It is one of the most culturally significant games that you’ve never heard of. It goes by many names, but I’ve come to know it as Werewolf. It’s a party game played with a group of people using a simple deck of cards. It sounds benign, but it is a ruthless game created in the psych department at Moscow State University in the late eighties. It favors deception and cunning, and it leaves many players reeling with anger and frustration.
The goal of the game depends on your perspective. If you are a villager, your goal is to kill the wolves. If you are a wolf, your goal is to kill the villagers. When there are equal numbers of wolves and villagers, the wolves win. If all the wolves are dead, the villagers win. It’s a simple concept, but this game is far from simple.
You start by having each person select a card to inform them secretly of what role they will play. The cards are gathered up and put away for the rest of the game.
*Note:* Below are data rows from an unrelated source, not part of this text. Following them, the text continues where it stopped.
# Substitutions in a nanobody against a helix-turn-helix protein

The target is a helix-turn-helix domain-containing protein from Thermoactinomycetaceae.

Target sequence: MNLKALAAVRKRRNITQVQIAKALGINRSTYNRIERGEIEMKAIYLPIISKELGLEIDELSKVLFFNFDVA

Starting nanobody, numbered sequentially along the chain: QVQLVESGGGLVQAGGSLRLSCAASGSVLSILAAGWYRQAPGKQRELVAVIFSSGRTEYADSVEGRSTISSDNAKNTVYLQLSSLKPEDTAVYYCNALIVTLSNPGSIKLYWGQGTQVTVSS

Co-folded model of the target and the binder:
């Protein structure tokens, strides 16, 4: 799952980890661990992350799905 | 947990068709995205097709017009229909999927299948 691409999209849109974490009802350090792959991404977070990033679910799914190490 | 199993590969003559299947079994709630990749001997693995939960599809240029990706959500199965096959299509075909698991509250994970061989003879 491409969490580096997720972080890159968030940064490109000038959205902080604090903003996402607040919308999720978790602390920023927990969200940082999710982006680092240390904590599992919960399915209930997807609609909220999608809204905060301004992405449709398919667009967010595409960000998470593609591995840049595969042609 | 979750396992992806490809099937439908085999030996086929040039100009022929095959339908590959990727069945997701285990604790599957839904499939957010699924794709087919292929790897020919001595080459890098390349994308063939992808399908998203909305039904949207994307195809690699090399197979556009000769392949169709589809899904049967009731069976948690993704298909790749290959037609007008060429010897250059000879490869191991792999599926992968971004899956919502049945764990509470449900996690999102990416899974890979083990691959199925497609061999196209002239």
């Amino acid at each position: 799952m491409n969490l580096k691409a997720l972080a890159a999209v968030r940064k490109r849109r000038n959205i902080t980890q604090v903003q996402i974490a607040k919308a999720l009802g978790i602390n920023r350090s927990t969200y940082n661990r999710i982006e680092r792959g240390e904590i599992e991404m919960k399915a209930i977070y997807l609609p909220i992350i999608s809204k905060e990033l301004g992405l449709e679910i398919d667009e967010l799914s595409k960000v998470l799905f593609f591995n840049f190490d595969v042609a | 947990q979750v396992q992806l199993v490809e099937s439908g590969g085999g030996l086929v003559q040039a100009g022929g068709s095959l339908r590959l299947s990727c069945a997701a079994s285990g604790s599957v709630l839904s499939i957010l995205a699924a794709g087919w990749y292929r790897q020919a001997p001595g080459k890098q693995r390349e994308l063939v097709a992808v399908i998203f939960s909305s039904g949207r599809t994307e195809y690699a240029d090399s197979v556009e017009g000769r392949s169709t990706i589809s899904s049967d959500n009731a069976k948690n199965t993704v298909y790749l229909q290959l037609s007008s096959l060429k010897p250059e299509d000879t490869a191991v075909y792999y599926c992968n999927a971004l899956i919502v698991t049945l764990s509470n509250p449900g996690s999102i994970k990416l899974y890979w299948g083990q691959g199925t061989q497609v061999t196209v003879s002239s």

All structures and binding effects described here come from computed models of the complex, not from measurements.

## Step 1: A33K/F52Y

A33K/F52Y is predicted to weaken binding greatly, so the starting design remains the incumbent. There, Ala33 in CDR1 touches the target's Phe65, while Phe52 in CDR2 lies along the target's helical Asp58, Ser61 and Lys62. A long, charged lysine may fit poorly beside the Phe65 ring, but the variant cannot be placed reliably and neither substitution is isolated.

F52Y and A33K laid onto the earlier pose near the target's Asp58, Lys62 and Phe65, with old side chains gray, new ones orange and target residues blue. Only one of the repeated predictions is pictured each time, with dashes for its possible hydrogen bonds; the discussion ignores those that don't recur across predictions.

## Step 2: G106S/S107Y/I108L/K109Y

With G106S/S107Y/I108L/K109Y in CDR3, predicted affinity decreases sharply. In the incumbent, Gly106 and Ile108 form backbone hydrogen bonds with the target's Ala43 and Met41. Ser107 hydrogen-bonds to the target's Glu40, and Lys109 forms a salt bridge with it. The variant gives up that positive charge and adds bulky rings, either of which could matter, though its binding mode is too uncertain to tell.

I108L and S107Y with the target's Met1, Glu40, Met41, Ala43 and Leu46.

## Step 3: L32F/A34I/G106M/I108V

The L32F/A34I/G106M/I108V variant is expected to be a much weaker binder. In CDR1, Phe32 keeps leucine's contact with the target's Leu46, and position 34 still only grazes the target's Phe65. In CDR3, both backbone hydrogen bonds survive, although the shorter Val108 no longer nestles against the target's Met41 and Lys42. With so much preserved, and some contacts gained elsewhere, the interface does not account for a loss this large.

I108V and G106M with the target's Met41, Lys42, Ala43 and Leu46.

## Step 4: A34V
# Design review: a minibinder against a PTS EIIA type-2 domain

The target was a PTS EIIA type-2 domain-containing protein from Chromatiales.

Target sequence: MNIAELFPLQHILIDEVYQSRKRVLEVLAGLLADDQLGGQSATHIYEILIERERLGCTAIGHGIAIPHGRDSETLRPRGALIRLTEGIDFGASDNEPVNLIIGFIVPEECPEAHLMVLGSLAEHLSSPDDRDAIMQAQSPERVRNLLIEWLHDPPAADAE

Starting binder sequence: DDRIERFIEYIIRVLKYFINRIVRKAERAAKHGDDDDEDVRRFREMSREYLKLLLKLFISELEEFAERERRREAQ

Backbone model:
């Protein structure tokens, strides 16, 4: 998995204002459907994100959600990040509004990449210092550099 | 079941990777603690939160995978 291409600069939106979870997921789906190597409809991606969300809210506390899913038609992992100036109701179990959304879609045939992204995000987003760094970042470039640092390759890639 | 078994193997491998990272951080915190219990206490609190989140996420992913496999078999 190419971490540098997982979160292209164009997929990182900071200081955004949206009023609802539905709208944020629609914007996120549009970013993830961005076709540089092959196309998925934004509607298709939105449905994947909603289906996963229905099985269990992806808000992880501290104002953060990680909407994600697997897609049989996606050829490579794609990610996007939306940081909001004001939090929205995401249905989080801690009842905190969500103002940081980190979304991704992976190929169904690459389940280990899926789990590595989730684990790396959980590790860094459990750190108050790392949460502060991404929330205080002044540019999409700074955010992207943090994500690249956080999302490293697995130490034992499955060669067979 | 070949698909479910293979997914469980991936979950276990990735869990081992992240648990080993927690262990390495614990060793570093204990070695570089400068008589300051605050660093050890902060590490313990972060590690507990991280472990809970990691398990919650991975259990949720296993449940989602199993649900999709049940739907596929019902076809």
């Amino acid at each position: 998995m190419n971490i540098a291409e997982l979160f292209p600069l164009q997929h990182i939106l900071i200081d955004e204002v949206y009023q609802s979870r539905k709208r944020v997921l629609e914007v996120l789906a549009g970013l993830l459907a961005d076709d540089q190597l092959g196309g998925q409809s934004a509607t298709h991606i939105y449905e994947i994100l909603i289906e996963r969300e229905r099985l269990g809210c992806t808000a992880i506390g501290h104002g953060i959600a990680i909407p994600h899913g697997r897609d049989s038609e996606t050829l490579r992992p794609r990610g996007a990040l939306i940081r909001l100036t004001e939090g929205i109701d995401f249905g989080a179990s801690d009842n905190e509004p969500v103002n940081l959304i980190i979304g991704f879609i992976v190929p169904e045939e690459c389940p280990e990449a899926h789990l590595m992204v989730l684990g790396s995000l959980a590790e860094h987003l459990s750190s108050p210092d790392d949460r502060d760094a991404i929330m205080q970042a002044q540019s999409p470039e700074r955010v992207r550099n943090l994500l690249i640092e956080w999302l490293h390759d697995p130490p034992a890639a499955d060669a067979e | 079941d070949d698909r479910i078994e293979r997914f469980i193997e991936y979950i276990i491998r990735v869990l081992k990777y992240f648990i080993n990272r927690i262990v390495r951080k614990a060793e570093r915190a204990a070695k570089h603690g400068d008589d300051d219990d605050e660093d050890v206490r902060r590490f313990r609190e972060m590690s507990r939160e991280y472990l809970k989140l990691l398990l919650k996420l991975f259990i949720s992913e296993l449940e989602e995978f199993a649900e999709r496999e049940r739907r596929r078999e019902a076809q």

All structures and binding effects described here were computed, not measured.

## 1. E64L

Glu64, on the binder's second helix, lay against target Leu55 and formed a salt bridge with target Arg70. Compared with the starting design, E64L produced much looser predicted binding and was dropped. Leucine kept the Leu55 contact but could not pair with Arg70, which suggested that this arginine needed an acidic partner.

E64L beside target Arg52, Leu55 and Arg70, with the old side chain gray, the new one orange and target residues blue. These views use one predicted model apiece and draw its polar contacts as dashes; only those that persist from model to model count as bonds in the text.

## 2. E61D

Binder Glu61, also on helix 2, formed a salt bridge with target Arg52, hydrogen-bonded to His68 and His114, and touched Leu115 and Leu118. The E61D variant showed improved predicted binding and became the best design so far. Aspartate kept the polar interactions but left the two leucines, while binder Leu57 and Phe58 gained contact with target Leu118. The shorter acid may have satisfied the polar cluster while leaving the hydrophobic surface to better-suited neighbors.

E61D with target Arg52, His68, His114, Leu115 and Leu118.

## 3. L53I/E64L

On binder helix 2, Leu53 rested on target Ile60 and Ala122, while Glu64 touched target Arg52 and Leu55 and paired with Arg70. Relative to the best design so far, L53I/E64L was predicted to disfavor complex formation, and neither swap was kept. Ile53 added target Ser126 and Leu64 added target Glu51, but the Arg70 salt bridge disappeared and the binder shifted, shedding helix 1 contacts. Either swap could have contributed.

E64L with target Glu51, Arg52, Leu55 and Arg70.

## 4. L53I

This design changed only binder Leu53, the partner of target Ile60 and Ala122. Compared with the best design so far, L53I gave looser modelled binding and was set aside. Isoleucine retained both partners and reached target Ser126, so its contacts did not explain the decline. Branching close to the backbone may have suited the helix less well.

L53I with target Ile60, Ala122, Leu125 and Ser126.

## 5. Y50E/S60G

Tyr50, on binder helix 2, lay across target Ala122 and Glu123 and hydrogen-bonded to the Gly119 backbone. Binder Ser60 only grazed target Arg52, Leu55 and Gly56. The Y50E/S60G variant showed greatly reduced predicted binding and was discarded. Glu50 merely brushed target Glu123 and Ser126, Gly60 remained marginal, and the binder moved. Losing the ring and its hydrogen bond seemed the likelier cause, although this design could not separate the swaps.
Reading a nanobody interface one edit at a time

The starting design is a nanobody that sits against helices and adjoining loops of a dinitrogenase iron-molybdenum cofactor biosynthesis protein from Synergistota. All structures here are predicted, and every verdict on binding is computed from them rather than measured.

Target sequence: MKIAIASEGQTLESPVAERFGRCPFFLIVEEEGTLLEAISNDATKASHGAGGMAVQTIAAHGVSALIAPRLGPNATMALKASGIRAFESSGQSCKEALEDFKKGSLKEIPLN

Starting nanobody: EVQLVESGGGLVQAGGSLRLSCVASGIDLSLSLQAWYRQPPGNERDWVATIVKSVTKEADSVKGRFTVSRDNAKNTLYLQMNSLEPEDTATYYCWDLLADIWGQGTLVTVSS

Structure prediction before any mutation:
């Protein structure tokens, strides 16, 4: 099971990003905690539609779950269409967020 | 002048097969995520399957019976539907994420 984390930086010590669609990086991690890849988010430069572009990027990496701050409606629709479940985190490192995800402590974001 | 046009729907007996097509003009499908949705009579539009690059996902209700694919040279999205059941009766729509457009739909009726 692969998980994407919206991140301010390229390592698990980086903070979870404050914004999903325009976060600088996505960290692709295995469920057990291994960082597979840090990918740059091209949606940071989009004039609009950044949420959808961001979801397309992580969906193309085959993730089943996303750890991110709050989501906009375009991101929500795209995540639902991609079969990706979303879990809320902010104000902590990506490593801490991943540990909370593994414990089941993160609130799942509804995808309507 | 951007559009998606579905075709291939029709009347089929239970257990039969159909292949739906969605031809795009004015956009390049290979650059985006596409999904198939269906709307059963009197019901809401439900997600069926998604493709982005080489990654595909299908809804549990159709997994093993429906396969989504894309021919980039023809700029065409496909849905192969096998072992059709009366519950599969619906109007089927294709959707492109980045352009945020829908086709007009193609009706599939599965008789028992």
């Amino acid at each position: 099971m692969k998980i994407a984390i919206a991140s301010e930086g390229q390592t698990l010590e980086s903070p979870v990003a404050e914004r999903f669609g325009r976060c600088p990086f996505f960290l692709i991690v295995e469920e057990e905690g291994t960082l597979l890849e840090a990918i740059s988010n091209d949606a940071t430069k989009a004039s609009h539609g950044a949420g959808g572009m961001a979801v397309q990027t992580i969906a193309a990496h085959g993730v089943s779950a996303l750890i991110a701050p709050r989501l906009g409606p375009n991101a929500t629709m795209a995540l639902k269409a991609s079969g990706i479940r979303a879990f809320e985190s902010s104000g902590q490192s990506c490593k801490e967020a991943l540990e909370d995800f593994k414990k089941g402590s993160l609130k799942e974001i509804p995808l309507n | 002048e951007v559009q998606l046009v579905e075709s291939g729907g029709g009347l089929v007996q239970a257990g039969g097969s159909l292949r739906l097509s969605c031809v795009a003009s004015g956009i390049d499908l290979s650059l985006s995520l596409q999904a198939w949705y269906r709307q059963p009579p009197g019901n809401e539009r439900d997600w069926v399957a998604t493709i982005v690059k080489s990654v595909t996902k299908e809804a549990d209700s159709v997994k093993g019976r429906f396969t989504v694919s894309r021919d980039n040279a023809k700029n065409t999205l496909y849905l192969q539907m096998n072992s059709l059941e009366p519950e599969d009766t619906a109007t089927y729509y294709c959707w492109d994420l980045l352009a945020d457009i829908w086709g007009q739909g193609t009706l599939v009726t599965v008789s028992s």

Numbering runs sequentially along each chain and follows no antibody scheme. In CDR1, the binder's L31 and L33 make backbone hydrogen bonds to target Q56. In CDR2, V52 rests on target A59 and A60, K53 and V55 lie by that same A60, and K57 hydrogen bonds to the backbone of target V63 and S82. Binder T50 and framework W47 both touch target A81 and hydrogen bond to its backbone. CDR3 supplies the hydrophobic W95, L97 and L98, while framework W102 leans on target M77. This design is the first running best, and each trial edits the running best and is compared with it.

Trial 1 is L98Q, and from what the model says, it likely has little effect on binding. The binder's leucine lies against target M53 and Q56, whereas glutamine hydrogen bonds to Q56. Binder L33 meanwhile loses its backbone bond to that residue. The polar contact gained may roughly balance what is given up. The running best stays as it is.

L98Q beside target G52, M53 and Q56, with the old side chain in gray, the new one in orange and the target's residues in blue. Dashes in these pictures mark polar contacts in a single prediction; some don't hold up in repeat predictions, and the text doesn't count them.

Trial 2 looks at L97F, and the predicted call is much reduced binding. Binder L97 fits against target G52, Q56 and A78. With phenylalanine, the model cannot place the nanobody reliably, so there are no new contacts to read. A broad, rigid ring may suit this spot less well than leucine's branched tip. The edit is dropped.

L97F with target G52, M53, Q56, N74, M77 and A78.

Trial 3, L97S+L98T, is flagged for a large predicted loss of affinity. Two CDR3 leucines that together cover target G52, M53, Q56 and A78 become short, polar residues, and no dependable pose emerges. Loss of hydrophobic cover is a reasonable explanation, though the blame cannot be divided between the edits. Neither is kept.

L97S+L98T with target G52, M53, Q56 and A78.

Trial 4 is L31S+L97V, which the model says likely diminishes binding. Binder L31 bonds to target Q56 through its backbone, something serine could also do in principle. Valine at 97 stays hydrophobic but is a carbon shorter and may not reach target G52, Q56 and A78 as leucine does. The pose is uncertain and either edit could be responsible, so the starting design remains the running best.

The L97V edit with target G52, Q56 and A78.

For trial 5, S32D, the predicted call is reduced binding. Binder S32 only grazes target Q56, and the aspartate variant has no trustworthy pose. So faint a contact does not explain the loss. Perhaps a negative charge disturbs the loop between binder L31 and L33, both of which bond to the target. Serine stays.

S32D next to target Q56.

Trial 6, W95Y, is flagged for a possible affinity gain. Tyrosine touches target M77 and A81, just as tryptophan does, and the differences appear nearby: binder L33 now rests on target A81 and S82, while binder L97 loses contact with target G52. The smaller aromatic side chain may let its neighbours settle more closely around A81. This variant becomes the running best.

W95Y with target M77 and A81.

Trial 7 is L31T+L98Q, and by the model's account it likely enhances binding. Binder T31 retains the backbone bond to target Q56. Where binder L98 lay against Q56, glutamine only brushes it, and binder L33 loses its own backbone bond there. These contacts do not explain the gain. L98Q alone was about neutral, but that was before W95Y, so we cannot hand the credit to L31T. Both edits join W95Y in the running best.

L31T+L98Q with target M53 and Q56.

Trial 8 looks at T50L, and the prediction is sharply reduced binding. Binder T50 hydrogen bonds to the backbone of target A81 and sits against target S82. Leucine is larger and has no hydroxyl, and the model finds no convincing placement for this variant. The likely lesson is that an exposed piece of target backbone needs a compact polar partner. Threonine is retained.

The game progresses day by day with a moderator calling the time. Each day one person can be lynched and each night the wolves can eat one person. During the day, there is a group discussion with everyone about who to lynch. Everyone appears to be a villager, so the challenge is to figure out who are the wolves. The smallest tell, a misstatement or an abnormal movement can give away a wolf. When you suspect that someone is a wolf you accuse them and try to build enough community support to lynch them.
The moderator gives the accused a few moments to defend themselves. The accused get to deliver a logical argument for why they are a villager. A vote occurs and if there is a majority that person is lynched removing them from the game. They are now a spectator, and the moderator calls night-time, and everyone goes to sleep.
During the night, everyone puts their head down and makes noise with their hands. During this commotion which helps remove ambient noises that would otherwise give away characters in the game, the moderator wakes up the wolves. The wolves lift their head silently acknowledging each other taking note of who is a wolf and who is a villager. The wolves nod to each other and vote on which villager to kill. They motion to the moderator who then instructs them to go to sleep. Now the moderator wakes everyone up for daytime.
The moderator now informs the group that the wolves have killed a villager, and they remove that person from the game and they become a spectator. The process goes on again until either the wolves or villagers win.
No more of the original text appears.